BEGIN

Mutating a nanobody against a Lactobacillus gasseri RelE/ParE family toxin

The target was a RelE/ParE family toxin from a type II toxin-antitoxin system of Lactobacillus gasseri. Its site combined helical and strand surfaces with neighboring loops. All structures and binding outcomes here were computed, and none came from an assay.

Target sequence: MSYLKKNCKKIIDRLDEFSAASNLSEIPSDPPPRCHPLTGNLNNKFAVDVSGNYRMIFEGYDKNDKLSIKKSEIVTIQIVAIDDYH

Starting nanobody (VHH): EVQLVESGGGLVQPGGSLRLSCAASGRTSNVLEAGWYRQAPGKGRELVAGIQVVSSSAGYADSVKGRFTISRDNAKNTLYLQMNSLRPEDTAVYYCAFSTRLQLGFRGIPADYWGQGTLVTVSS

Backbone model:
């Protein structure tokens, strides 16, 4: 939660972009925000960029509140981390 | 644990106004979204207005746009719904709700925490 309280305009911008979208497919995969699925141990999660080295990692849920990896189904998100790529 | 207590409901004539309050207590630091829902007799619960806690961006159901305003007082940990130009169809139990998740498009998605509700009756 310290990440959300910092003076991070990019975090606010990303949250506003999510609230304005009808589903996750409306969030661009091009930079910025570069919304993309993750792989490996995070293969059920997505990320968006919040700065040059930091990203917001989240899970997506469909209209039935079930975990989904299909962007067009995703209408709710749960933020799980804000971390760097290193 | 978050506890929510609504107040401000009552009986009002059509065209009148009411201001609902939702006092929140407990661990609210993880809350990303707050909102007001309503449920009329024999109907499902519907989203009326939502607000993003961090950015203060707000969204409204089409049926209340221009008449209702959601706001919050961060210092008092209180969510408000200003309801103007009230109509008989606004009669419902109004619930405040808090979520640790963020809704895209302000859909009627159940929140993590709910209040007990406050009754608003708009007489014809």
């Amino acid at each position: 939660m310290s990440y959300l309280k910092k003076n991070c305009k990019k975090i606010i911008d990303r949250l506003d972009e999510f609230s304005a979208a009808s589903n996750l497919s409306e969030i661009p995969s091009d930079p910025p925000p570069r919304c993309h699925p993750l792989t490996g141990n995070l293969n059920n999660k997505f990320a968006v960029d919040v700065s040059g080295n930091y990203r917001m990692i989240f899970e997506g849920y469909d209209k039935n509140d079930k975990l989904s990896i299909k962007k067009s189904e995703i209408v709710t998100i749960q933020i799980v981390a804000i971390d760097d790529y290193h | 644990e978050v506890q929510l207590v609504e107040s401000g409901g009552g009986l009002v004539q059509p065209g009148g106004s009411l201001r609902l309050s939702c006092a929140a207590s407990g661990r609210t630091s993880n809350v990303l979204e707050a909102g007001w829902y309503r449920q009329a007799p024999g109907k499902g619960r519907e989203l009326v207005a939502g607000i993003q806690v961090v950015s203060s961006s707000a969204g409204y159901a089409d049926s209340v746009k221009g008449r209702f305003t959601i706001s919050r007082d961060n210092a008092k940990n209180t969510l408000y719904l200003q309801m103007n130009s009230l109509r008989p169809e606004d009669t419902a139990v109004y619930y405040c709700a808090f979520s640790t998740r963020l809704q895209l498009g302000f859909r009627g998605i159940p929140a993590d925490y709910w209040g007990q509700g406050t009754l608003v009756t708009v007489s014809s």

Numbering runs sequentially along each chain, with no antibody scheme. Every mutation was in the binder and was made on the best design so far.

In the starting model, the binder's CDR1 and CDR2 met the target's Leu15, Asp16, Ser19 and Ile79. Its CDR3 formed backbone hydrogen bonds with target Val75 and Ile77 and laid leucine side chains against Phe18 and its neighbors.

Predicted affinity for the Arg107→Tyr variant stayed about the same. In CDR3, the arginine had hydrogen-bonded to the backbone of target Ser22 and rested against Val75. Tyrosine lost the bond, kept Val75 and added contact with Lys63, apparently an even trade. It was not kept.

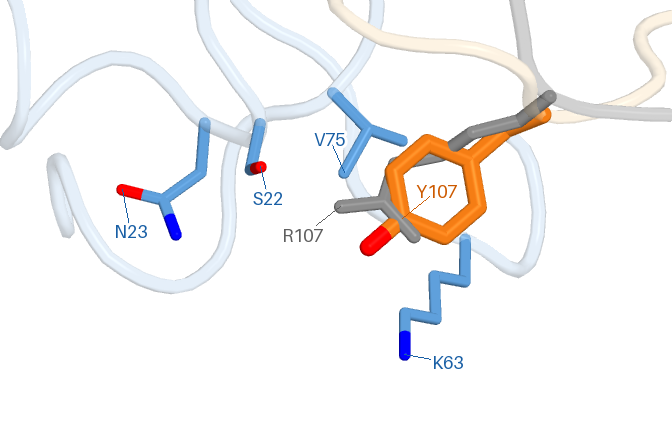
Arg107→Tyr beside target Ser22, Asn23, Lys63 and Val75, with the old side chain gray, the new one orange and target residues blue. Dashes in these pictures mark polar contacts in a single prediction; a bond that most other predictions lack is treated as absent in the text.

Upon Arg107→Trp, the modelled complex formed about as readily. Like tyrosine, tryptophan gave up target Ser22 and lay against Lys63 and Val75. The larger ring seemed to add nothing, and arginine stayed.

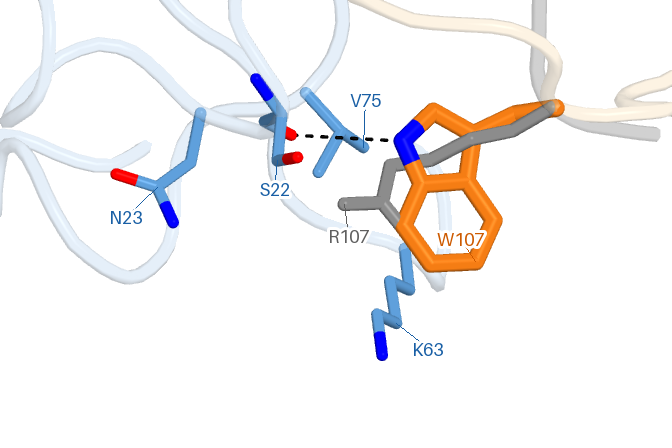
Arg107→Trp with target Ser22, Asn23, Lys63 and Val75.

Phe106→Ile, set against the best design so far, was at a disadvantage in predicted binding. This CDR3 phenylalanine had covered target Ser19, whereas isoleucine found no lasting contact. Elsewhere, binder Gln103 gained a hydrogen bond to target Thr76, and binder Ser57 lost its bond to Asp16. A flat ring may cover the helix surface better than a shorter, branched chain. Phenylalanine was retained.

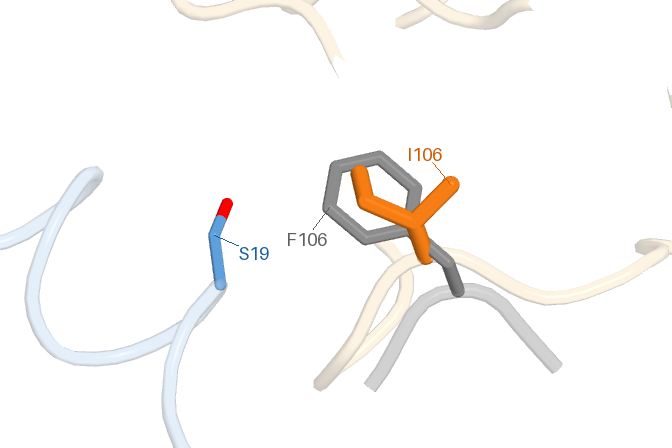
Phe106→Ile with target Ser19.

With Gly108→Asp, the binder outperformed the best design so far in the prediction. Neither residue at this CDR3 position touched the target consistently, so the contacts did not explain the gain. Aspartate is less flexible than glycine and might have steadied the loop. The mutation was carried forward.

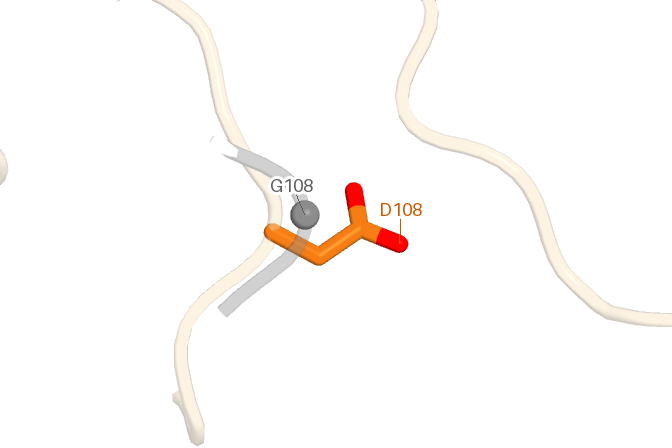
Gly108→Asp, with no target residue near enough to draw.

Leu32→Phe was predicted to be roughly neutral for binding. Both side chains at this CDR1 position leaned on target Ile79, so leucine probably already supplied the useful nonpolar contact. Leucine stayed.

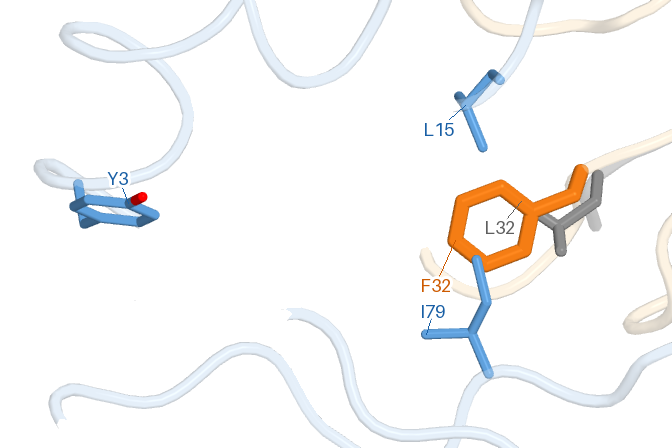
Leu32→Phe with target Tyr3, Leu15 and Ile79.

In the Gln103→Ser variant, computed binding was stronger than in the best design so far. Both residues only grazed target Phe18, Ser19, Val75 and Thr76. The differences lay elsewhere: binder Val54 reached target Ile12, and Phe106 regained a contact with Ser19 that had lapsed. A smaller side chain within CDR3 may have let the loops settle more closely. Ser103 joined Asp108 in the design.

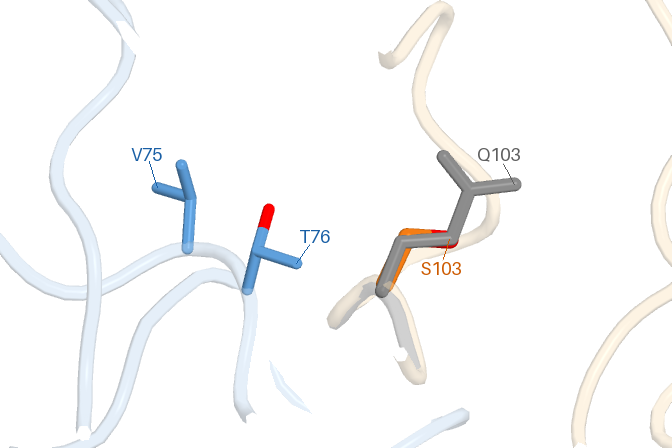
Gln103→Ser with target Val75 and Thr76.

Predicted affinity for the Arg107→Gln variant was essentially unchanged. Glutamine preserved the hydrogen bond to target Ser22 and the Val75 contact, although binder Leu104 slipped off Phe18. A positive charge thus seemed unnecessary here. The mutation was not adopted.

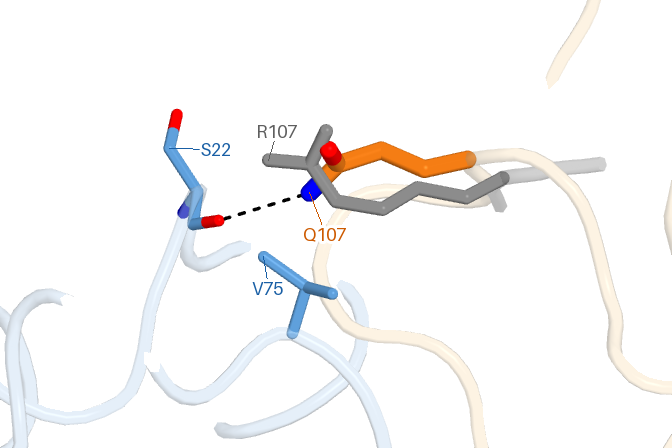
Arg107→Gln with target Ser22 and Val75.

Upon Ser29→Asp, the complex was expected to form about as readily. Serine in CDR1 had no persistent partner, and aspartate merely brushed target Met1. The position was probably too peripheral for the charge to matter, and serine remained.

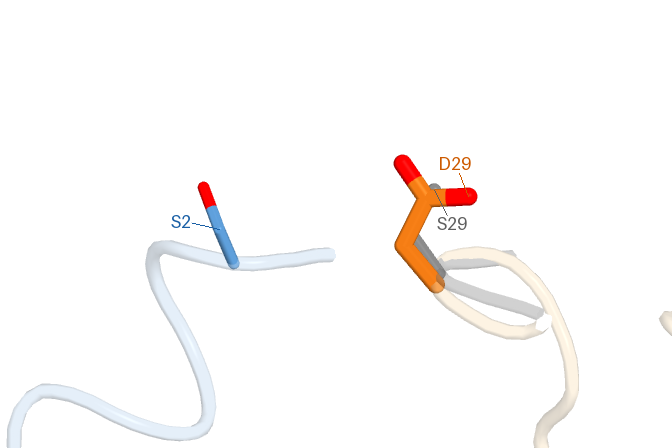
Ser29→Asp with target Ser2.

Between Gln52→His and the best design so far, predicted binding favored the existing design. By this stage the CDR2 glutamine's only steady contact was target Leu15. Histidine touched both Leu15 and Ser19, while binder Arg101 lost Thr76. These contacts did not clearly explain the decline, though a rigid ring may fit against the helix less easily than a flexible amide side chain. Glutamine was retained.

END
BEGIN

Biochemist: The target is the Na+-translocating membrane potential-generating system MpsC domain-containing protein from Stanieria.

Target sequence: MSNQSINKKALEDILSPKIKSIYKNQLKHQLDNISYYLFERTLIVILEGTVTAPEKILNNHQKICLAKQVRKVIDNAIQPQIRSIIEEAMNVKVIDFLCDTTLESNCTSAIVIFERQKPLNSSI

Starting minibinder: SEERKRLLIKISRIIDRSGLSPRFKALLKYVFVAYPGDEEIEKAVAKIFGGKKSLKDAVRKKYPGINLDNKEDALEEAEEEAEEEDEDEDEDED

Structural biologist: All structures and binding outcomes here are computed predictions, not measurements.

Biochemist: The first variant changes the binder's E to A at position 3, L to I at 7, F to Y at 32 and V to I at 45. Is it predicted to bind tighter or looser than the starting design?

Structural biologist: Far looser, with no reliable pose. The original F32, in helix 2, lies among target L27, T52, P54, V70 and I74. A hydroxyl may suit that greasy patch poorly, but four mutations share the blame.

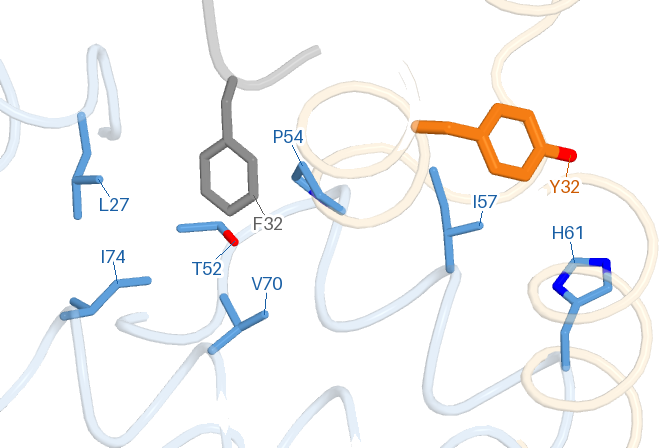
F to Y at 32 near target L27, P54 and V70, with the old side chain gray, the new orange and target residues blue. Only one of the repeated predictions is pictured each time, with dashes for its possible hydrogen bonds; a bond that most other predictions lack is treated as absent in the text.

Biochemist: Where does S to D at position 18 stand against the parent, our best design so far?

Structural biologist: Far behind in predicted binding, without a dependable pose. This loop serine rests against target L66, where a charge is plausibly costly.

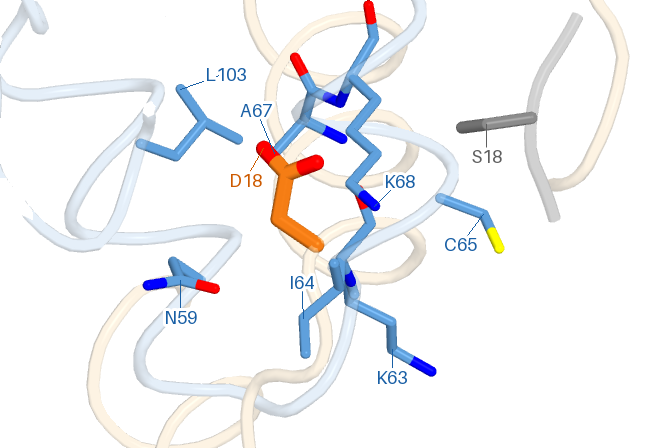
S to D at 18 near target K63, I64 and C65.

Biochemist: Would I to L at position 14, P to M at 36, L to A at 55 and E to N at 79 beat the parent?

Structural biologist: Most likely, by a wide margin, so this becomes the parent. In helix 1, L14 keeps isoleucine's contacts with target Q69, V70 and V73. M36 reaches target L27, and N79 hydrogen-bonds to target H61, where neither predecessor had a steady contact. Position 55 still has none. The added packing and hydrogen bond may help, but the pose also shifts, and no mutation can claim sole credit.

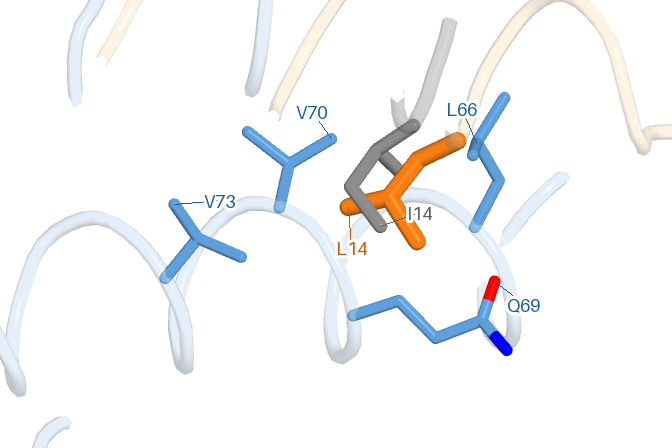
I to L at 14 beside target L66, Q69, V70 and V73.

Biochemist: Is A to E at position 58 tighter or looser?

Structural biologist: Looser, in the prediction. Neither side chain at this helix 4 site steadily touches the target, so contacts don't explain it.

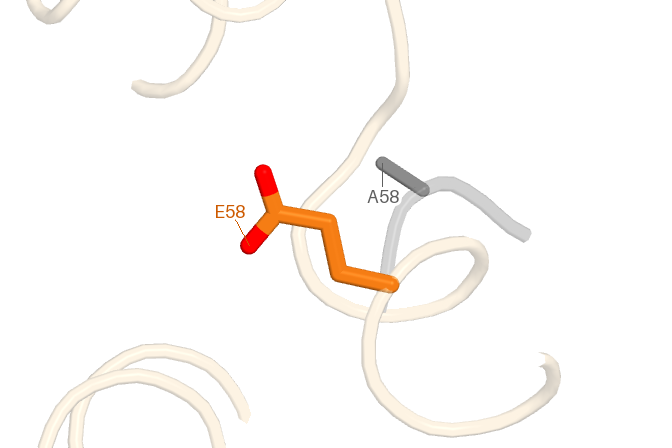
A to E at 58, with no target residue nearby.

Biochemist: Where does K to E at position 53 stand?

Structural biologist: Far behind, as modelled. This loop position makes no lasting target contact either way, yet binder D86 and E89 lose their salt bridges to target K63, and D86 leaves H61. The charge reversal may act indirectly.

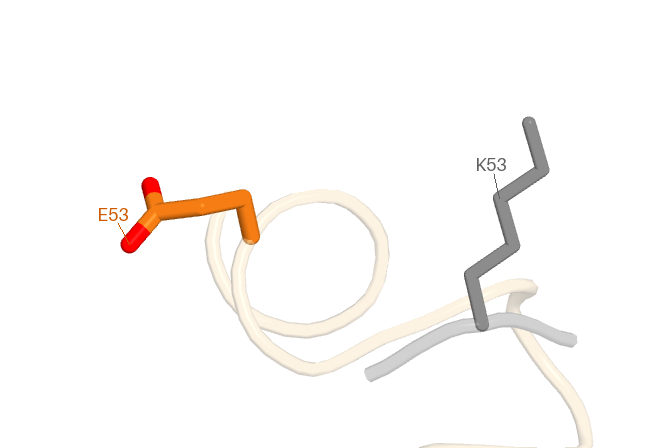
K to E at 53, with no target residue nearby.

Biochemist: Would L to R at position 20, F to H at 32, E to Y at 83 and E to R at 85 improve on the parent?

END

The expected output is each line of the records above that includes the word "system".

The target was a RelE/ParE family toxin from a type II toxin-antitoxin system of Lactobacillus gasseri. Its site combined helical and strand surfaces with neighboring loops. All structures and binding outcomes here were computed, and none came from an assay.
Biochemist: The target is the Na+-translocating membrane potential-generating system MpsC domain-containing protein from Stanieria.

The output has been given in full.